# TRICKS FOR ARITHMATIC

## Added on: 13th Dec 2015

THE MAGIC STRING

Imagine that you tied a string around the equator of the Earth so tight

that you couldn’t even fit a razor blade underneath. Now let’s

imagine that we lengthen the string by only 1 metre. Of course we would

now have some slack around the equator, but how much? It’s hard to

believe but the answer is that the string would now clear the Earth by

16cm all the way around! If you want a party trick just google the proof.

It will fit onto a napkin.

THE COIN SORTER

Lay out a bunch of coins on the table and tell your friend to blindfold you.

Ask him how many of the coins are facing heads up. Whatever number

he tells you, flip that many coins over (any coins) and move them to a

separate pile. You will now have two piles with the same number of

heads and tails and your friend will think you are a wizard after he counts

them! To add some drama, pretend to select the coins you flip carefully.

Why does this work? It’s maths!

FIGURE OUT THE LAST NUMBER OF ANY BARCODE

The last digit in any barcode (the one that is apart from the rest and

not under the bars) is actually used by the computer to check and

make sure it reads the numbers right. Impress your friends by being

able to “guess” these! Starting from the right add every odd digit three

times and every even digit once. Then subtract the last digit of the

total from 10. Here is an example:

For 03600029145 you should calculate something like this:

5+4+1+9+2+0+0+0+6+3+0+

5+1+2+0+6+0+

5+1+2+0+6+0 = 58

10 – 8 = 2

The extra digit would be 2!

CHECK ANY MULTIPLICATION PROBLEM

This makes use of a trick called digital roots. For 2878 x 4902 = 14107956

just do the following:

Find the digital roots of the first number:

2+8+7+8 = 25

2+5 = 7

Do the same for the second and third numbers.

We’ll spare you the time and tell you that they are both 6.

So, take 7×6 (the digital roots of the two numbers you are multiplying)

which equals 42. 4+2 = 6. Since 6 = 6 the math is right!

THE CALENDAR TRICK

Tell your friend to select a square of 9 numbers on any calendar.

For example:

14 15 16

21 22 23

28 29 30

No matter what square he chooses you can quickly tell him what

they all add up to. Just multiply the middle number by 9! 22 x 9 = 198

THE CALENDAR TRICK ON STEROIDS

This time tell your friend to select a 5×4 box around any 20 numbers

on the calendar. All you have to do to figure out what they all add up to

is take the lowest number and highest number and add them together.
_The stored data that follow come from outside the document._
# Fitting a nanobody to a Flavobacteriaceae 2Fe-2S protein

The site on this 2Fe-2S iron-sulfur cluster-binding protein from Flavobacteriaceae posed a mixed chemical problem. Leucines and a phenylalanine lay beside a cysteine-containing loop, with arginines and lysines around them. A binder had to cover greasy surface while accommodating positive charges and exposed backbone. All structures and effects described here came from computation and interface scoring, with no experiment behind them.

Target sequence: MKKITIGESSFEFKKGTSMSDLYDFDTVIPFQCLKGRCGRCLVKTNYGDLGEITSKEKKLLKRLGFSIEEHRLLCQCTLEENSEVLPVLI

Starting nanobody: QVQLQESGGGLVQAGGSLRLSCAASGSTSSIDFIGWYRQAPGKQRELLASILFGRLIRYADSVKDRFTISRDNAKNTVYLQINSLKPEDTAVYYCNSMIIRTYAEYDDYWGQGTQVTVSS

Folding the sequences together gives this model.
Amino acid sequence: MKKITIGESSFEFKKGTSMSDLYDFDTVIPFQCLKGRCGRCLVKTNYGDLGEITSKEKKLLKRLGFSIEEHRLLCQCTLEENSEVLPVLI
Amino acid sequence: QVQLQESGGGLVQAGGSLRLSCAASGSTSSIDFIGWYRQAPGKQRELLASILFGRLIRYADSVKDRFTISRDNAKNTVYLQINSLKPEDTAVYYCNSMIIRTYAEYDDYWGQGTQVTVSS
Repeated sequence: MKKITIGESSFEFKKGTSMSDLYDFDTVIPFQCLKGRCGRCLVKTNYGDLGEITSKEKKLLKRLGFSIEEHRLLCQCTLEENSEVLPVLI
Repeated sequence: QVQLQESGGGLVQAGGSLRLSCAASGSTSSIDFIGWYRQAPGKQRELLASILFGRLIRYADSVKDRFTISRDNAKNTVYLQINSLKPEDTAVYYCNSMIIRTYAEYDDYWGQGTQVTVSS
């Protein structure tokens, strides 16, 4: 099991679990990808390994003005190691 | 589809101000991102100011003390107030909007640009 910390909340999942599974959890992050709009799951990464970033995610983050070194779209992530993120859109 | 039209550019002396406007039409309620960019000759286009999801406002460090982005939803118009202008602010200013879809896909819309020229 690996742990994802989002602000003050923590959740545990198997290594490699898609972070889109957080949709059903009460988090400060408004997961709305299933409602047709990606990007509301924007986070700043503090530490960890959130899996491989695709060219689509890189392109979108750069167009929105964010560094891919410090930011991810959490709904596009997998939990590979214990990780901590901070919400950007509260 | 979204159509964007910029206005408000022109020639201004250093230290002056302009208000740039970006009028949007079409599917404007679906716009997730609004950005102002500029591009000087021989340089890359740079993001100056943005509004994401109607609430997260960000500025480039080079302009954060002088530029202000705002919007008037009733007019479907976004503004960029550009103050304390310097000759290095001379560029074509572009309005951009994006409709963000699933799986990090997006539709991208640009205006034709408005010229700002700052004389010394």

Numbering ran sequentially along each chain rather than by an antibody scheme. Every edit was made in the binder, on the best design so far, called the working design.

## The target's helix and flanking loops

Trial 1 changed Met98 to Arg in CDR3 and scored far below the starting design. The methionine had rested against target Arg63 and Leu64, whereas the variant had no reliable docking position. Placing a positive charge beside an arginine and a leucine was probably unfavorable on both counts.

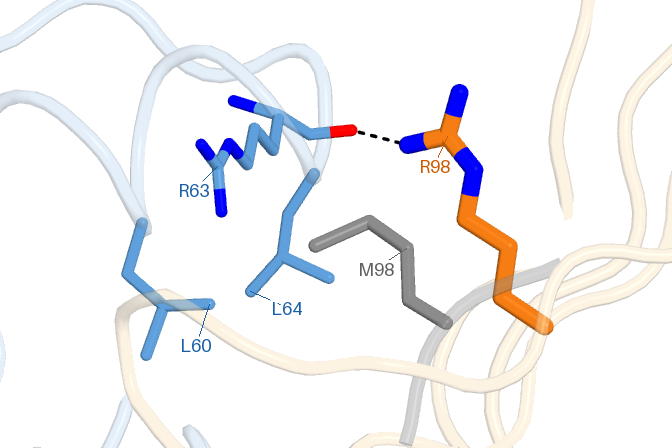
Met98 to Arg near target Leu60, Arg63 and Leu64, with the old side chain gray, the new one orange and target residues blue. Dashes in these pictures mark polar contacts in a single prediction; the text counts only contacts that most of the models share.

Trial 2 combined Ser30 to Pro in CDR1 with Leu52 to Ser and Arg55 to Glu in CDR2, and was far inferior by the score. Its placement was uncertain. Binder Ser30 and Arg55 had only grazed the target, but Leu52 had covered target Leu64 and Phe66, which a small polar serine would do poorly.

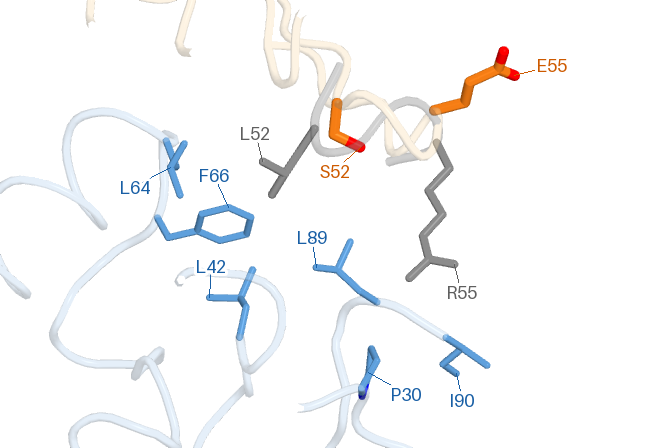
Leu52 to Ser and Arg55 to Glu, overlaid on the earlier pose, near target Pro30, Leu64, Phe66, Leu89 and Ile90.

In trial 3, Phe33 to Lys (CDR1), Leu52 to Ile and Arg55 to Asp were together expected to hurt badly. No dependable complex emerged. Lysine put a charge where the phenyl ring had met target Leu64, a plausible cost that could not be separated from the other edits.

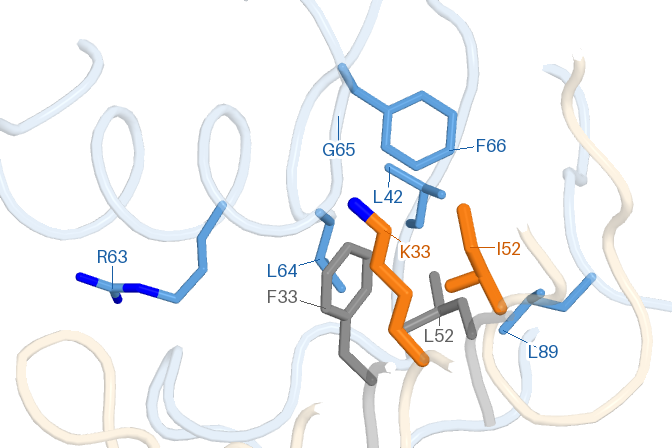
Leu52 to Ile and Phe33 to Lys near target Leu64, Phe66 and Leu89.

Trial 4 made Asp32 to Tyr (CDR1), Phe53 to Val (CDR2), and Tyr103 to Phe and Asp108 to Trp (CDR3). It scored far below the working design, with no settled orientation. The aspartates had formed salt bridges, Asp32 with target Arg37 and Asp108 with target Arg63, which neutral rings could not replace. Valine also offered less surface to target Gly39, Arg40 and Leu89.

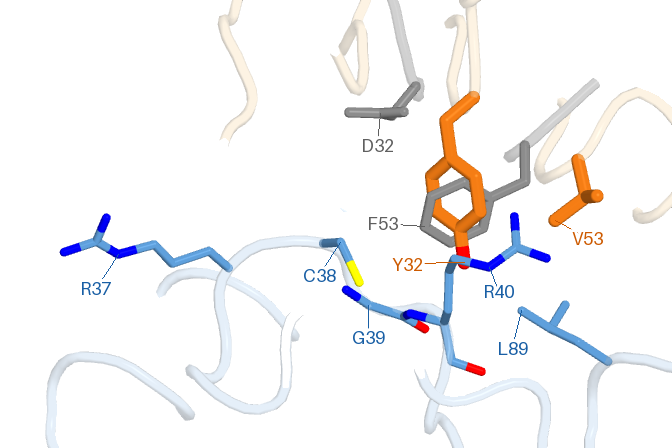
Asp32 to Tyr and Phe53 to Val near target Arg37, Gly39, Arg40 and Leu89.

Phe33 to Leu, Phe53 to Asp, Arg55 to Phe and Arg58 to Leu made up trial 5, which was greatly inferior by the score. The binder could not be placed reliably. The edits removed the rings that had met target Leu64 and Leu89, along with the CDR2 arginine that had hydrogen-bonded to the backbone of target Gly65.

Then multiply the answer by 10.

CALENDAR TRICK EXTENDED

The previous two tricks will actually work on any grid of numbers

as long as it is continuous!

THE MONTY HALL PROBLEM

First gaining public attention when it was sent to Ask Marylin

statistical anomaly at first caused quite an uproar. Some Phd’s and

mathematicians (even from MIT!) wrote to the magazine in disbelief.

After several months though, with some scientists even designing

computer simulations to prove it, the answer to the Monty Hall Problem

showed itself to be correct. And here is the problem as it was written to

Marylin in 1990:  Suppose you’re on a game show, and you’re given the

choice of three doors: Behind one door is a car; behind the others, goats.

You pick a door, say No. 1, and the host, who knows what’s behind the

doors, opens another door, say No. 3, which has a goat.

He then says to you, “Do you want to pick door No. 2?”

The answer is incredibly that yes, your chances increase if you switch doors.

You’ll have to google it to find all the proofs but a quick way to visualize it

is to imagine not 3 doors but 1 million doors. You choose 1 door and then

the game show host opens all but 1 other door. This time the answer

becomes more obvious. You should definitely switch.

Would you really trust yourself to have picked the right door out

of 1 million? Here is another intuitive explanation offered by Matthew Carlton:

An intuitive explanation is that if the contestant picks a goat

(2 of 3 doors) the contestant will win the car by switching as the other

goat can no longer be picked, while if the contestant picks the car

(1 of 3 doors) the contestant will not win the car by switching.